A groundbreaking control technology has been developed to enable robotic arms to manage sudden heavy loads without excessive vibrations. This innovative solution can be implemented instantly through a simple software update to existing industrial robot controllers—used in over 90% of manufacturing facilities worldwide.
Researchers, led by Professor Sanghoon Kang from the Department of Mechanical Engineering at UNIST announced the successful development of an adaptive proportional-integral-derivative (PID) control algorithm, capable of maintaining stable operation even under abrupt load changes or external impacts.
PID controllers serve as the brain of robotic arms, calculating the force needed to follow a desired trajectory in real time. Due to their simplicity and proven reliability, they are the dominant control method in industrial robotics. However, conventional PID systems lack flexibility. They rely on fixed parameters, making them vulnerable to malfunctions or vibrations if the load suddenly varies or the robot encounters external contact.
To overcome this limitation, the research team developed an algorithm that enables robots to automatically fine-tune their control parameters in real time based on error feedback. Unlike traditional adaptive PID systems, their approach is specifically engineered to counteract the minute signal noise—called quantization errors—generated by digital sensors in robot joints.
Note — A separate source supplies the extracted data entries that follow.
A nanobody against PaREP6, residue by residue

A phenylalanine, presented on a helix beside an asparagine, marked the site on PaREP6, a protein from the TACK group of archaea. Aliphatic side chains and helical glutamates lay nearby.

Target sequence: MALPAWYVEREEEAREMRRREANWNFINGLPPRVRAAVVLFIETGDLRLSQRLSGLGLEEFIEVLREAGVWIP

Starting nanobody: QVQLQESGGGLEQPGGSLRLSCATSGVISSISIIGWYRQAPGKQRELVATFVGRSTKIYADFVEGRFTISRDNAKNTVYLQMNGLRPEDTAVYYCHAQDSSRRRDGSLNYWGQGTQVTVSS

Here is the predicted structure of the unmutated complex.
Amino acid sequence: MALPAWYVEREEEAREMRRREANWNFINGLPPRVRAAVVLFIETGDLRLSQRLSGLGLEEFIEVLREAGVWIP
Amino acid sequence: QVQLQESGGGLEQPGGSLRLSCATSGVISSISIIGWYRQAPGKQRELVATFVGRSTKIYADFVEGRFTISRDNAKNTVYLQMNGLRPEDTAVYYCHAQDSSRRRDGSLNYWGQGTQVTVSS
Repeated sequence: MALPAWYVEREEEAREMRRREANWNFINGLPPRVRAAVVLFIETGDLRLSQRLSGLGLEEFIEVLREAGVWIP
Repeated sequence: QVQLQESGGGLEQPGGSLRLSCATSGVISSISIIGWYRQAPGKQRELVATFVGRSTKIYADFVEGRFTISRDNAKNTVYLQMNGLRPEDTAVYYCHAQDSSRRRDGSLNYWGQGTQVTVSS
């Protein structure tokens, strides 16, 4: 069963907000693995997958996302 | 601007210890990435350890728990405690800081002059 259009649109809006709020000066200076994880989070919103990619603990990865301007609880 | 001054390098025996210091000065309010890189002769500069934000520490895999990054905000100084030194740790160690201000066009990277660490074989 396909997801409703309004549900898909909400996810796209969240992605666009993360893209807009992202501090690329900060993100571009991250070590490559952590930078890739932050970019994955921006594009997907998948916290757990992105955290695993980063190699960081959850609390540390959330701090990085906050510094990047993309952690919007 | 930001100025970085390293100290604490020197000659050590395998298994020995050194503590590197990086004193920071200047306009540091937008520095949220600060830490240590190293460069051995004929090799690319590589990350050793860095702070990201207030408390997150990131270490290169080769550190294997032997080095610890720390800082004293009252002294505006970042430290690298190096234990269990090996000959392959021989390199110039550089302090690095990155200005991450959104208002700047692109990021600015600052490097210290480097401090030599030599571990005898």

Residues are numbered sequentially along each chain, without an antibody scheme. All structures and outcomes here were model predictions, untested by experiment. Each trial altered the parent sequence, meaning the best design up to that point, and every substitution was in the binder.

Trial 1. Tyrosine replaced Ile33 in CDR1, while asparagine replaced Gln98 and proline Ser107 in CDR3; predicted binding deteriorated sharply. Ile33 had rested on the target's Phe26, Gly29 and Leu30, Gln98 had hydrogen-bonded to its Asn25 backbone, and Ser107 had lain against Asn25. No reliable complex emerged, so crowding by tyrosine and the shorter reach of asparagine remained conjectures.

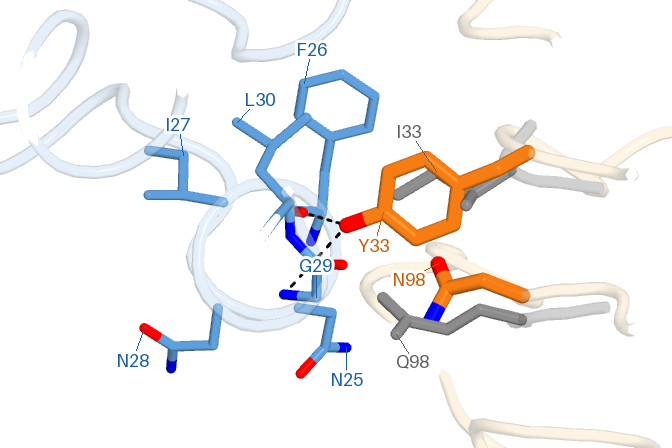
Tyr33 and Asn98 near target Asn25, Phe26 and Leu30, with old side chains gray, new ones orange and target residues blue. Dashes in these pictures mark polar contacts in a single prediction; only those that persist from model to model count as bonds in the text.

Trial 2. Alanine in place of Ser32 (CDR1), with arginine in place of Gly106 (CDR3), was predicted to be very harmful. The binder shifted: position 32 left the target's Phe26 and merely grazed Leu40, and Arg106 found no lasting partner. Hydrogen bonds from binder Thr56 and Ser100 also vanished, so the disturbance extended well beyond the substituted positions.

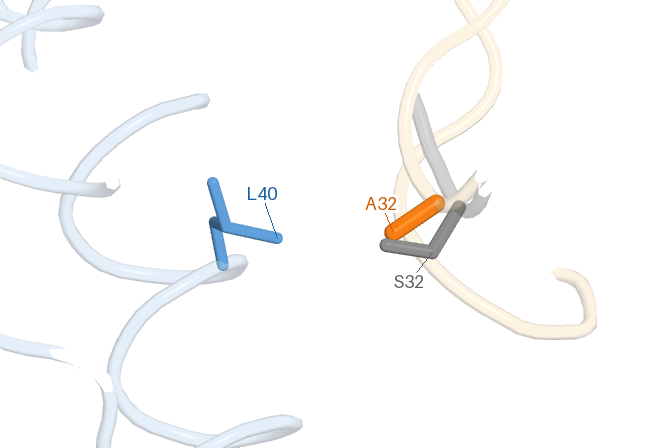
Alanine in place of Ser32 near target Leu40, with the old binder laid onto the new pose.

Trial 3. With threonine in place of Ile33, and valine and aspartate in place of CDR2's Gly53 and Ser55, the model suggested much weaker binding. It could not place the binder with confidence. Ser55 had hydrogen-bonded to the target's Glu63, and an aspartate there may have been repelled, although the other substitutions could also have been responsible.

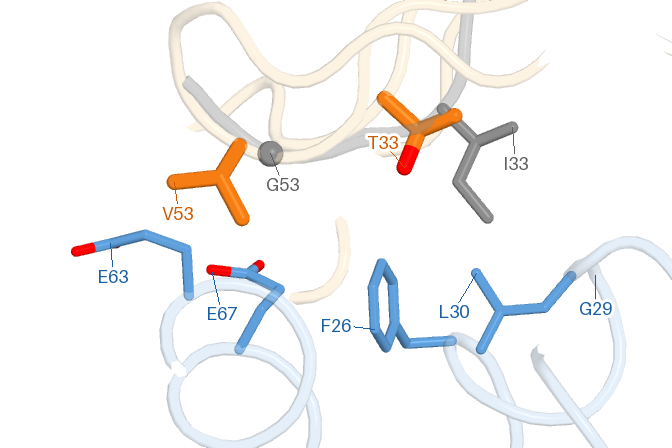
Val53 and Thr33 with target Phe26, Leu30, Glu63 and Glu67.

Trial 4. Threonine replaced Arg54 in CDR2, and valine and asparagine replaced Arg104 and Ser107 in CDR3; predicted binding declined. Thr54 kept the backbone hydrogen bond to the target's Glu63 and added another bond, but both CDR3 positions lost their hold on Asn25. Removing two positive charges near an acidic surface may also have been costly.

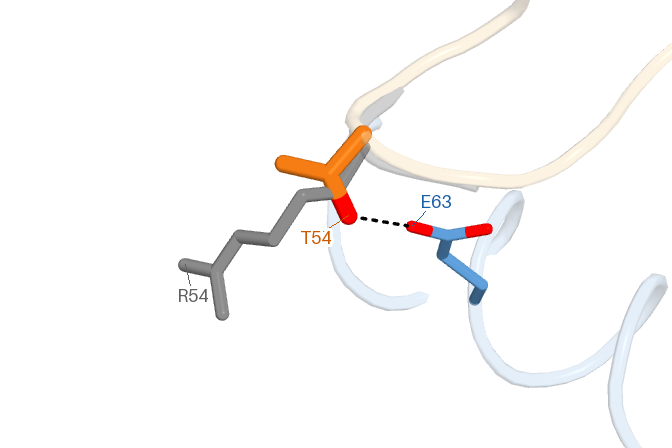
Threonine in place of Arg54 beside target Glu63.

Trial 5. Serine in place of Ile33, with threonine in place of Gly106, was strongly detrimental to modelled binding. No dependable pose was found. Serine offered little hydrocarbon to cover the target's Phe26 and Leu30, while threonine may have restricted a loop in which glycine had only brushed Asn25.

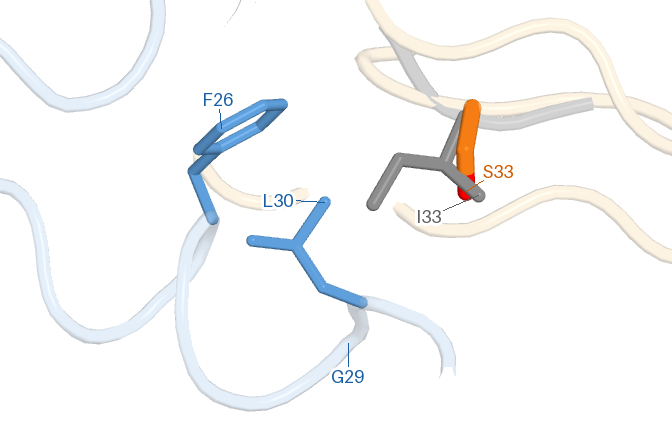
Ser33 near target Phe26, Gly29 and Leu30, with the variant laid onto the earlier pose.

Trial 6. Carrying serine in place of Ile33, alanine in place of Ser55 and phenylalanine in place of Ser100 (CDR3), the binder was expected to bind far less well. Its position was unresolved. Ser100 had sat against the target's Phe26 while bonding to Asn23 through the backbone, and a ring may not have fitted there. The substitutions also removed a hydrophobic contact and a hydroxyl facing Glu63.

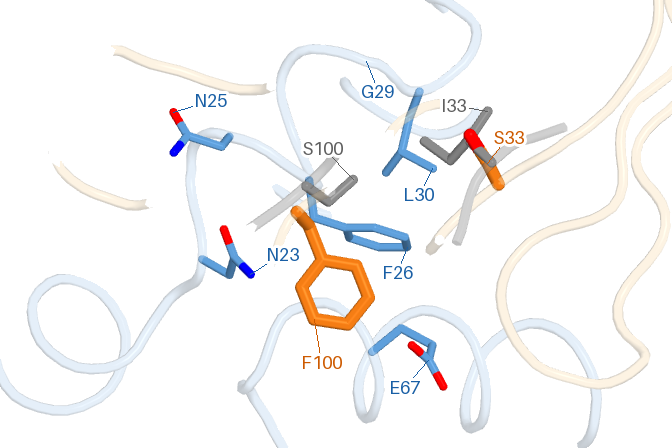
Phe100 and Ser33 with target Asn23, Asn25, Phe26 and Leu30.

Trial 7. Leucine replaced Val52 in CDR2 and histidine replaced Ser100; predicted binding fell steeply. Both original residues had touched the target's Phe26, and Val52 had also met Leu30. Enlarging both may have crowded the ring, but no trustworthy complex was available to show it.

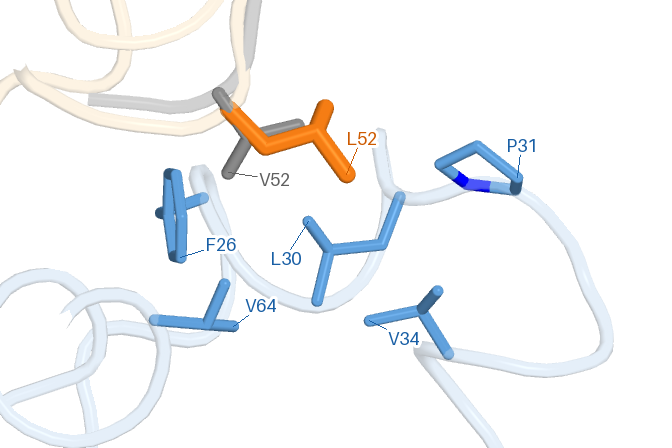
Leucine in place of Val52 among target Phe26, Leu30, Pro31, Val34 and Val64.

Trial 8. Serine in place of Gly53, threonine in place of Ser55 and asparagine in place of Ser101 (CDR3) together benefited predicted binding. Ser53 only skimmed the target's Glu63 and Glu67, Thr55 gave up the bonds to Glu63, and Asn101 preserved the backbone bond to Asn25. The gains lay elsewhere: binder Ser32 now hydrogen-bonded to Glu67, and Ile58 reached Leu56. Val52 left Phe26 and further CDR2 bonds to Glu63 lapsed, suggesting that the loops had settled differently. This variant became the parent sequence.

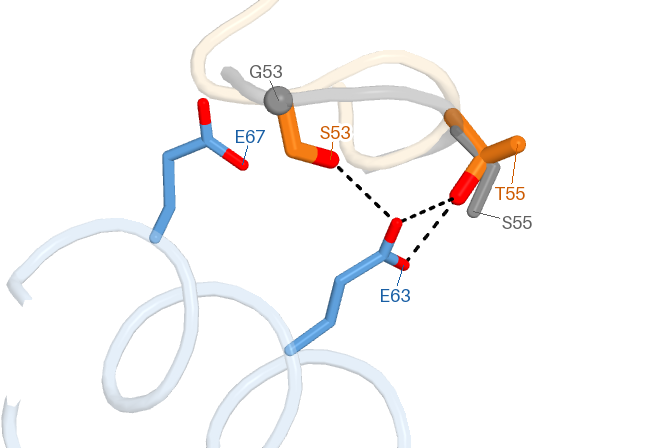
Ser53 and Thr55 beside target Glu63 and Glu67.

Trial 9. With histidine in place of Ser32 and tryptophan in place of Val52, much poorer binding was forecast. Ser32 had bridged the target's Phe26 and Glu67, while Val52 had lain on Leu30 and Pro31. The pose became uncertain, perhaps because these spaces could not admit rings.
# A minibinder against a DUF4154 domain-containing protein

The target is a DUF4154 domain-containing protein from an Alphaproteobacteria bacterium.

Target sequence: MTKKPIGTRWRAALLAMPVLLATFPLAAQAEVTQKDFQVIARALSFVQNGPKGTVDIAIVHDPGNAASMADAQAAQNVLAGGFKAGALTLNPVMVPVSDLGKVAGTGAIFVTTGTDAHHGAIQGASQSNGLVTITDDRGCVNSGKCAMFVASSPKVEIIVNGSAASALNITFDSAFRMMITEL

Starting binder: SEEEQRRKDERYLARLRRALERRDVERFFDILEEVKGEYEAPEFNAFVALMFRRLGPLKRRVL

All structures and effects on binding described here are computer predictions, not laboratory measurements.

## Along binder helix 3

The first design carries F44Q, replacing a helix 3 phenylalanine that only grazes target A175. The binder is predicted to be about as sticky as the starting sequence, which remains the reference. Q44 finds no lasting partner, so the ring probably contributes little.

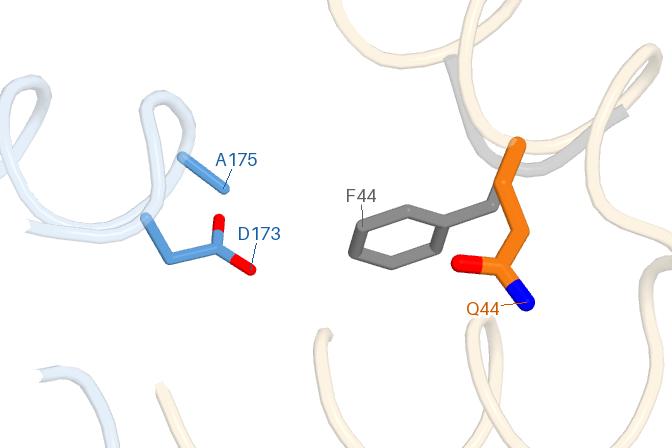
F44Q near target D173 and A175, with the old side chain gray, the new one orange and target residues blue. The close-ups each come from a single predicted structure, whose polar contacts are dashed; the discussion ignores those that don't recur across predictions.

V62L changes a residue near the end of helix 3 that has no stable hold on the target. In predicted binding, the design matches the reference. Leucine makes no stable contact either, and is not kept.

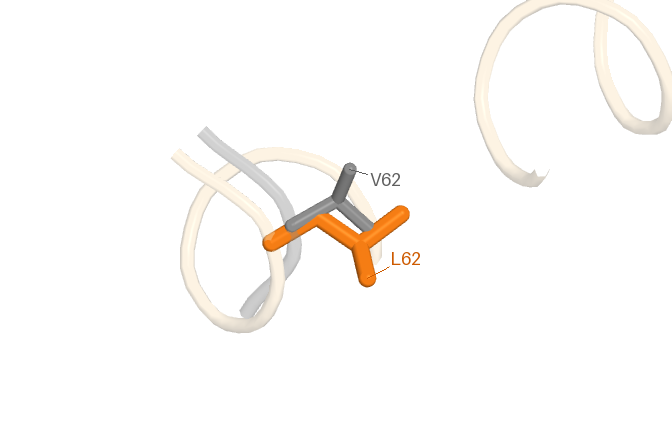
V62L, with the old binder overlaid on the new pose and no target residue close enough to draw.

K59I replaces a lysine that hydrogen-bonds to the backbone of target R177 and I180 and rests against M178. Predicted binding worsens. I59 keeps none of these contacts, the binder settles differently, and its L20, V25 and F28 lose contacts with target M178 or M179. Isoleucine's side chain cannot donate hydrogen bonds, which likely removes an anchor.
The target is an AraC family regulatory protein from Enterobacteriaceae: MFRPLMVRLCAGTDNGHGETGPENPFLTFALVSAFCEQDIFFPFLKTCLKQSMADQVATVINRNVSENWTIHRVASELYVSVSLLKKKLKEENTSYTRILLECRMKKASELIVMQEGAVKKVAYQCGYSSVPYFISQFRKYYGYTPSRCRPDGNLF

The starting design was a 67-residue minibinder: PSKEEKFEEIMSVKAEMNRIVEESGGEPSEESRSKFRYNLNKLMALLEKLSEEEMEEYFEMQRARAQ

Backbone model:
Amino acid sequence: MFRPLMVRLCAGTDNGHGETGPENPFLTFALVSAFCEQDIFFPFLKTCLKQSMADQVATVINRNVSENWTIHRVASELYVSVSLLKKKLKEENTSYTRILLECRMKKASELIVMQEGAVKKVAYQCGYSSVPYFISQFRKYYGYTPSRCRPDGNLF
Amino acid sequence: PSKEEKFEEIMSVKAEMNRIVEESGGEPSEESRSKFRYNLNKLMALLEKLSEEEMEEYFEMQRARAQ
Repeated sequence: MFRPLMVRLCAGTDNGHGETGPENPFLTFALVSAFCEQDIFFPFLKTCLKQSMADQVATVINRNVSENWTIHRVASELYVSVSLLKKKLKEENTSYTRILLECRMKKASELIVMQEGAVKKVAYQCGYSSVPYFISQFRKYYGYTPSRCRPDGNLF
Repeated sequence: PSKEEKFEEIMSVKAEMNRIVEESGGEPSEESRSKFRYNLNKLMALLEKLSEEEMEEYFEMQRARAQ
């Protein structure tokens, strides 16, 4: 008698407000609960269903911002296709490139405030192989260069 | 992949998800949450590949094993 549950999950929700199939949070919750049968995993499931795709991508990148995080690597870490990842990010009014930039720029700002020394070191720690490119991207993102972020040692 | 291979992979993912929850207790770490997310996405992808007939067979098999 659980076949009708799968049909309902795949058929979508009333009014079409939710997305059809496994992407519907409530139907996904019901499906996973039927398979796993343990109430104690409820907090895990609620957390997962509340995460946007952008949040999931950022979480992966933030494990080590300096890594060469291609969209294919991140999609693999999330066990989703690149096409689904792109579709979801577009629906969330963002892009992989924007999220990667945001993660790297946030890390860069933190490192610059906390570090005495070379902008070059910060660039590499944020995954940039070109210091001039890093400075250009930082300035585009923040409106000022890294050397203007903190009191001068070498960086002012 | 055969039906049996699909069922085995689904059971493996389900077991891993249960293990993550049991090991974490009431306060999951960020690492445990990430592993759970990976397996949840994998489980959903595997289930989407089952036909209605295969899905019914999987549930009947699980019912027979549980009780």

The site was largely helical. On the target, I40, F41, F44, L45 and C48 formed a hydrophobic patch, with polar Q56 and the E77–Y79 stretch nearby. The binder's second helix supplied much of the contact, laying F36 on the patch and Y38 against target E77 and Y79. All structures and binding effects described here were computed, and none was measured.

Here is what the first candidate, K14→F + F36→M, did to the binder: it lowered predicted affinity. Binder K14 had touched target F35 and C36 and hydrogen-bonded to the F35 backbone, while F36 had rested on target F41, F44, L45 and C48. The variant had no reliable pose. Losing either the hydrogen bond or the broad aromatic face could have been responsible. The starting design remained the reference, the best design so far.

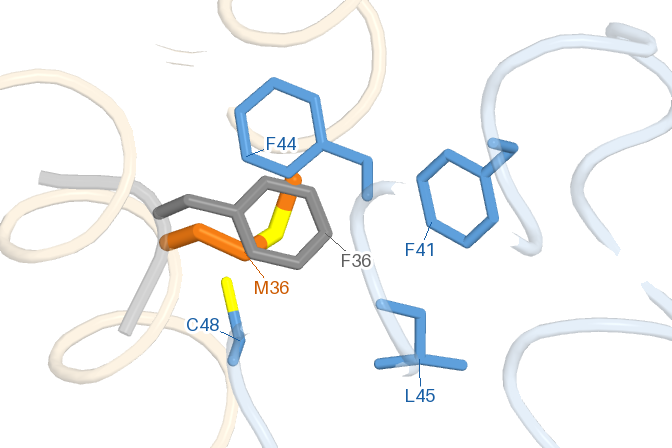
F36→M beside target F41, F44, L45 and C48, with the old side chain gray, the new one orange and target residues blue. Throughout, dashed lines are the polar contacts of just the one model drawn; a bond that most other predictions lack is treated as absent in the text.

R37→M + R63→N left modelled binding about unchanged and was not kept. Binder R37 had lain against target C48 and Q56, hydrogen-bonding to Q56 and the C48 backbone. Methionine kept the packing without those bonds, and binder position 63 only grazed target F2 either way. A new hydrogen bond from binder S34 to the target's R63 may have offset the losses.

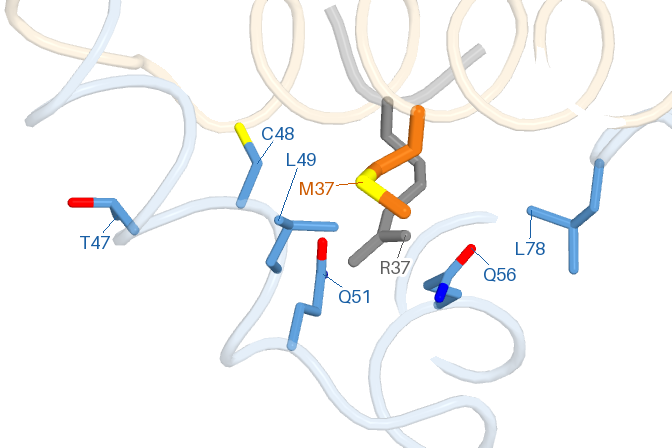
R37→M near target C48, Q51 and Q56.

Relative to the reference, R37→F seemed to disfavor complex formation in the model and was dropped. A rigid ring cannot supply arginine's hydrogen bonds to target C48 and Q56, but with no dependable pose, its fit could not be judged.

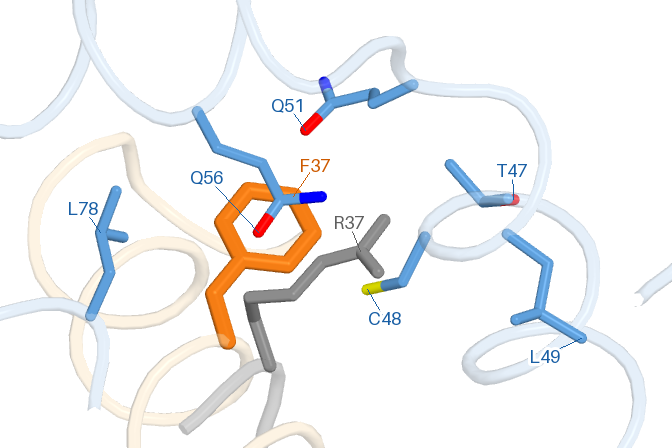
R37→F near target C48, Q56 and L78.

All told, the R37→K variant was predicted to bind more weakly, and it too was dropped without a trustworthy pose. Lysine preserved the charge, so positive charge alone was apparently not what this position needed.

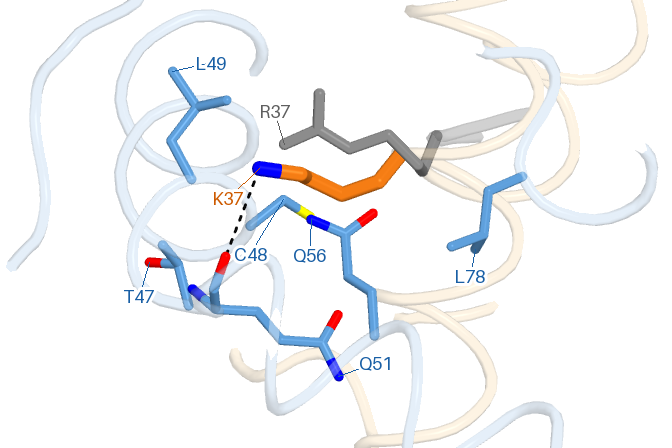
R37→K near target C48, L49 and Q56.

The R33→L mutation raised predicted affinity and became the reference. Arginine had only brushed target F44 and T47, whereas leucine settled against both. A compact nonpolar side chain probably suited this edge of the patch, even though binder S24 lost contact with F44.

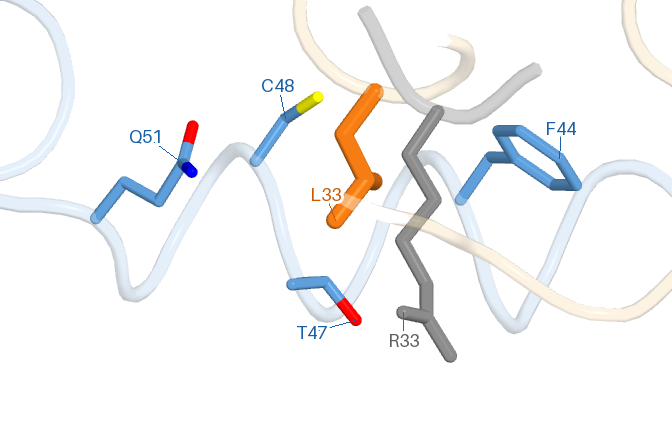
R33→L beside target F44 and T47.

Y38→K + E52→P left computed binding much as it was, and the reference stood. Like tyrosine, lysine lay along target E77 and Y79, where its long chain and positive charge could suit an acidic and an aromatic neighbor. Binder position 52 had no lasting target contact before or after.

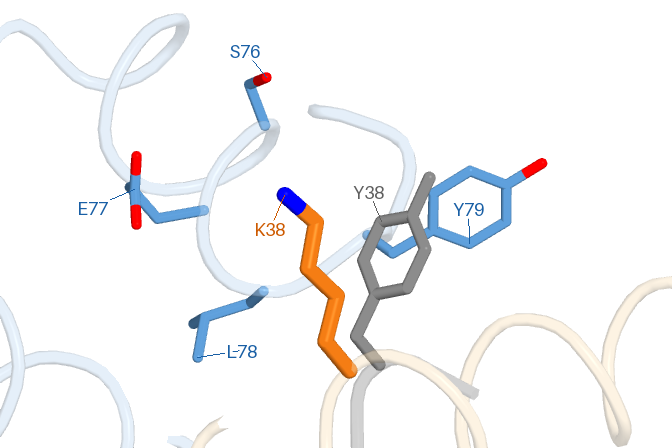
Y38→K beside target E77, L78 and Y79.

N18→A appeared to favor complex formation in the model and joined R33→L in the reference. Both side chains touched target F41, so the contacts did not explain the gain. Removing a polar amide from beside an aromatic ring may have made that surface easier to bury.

Previous adaptive algorithms often overreacted to this noise, causing unnecessary force adjustments and system instability.
Figure 1. Experimental setup of a planar two-DOF direct-drive five-bar robot with hardware and software architecture and kinematic structure. A hook in end-effectors allows the robot to be connected with external dynamics.
A key advantage of this new technology is that it requires only a software update—no hardware modifications, complex parameter inputs, or costly additional sensors are necessary. Any robot equipped with a PID controller can adopt this algorithm immediately.
The team demonstrated the effectiveness of the algorithm on a two-joint robotic arm under challenging conditions, such as lifting weights equal to its own mass and operating in environments with complex spring mechanisms. Results showed that the robot could adaptively adjust its control parameters to follow precise trajectories, despite environmental disturbances. In contrast, traditional control methods exhibited larger positional errors and instability.
Professor Kang remarked, “This development offers a significant enhancement in the performance of PID controllers, which are prevalent in industrial automation. It has broad potential applications—from smart factories with dynamic work environments to rehabilitation robots that respond to subtle human forces, and even humanoid robots.”
The findings of this research have been published in the January 2026 issue of IEEE/ASME Transactions on Mechatronics, one of the most respected journals in the fields of mechanical and robotic engineering.
This work was supported through the Future Promising Fusion Technology Pioneer Project by the National Research Foundation of Korea (NRF) and by the National Rehabilitation Center (NRC).
Journal Reference
Jeongwoo Son, Hyunah Kang, Murim Kim, et al., “Robust Adaptive PID Control Based on a Modified Nussbaum Function for Robots Exposed to Significant Changes in Dynamics,” TMECH, (2025).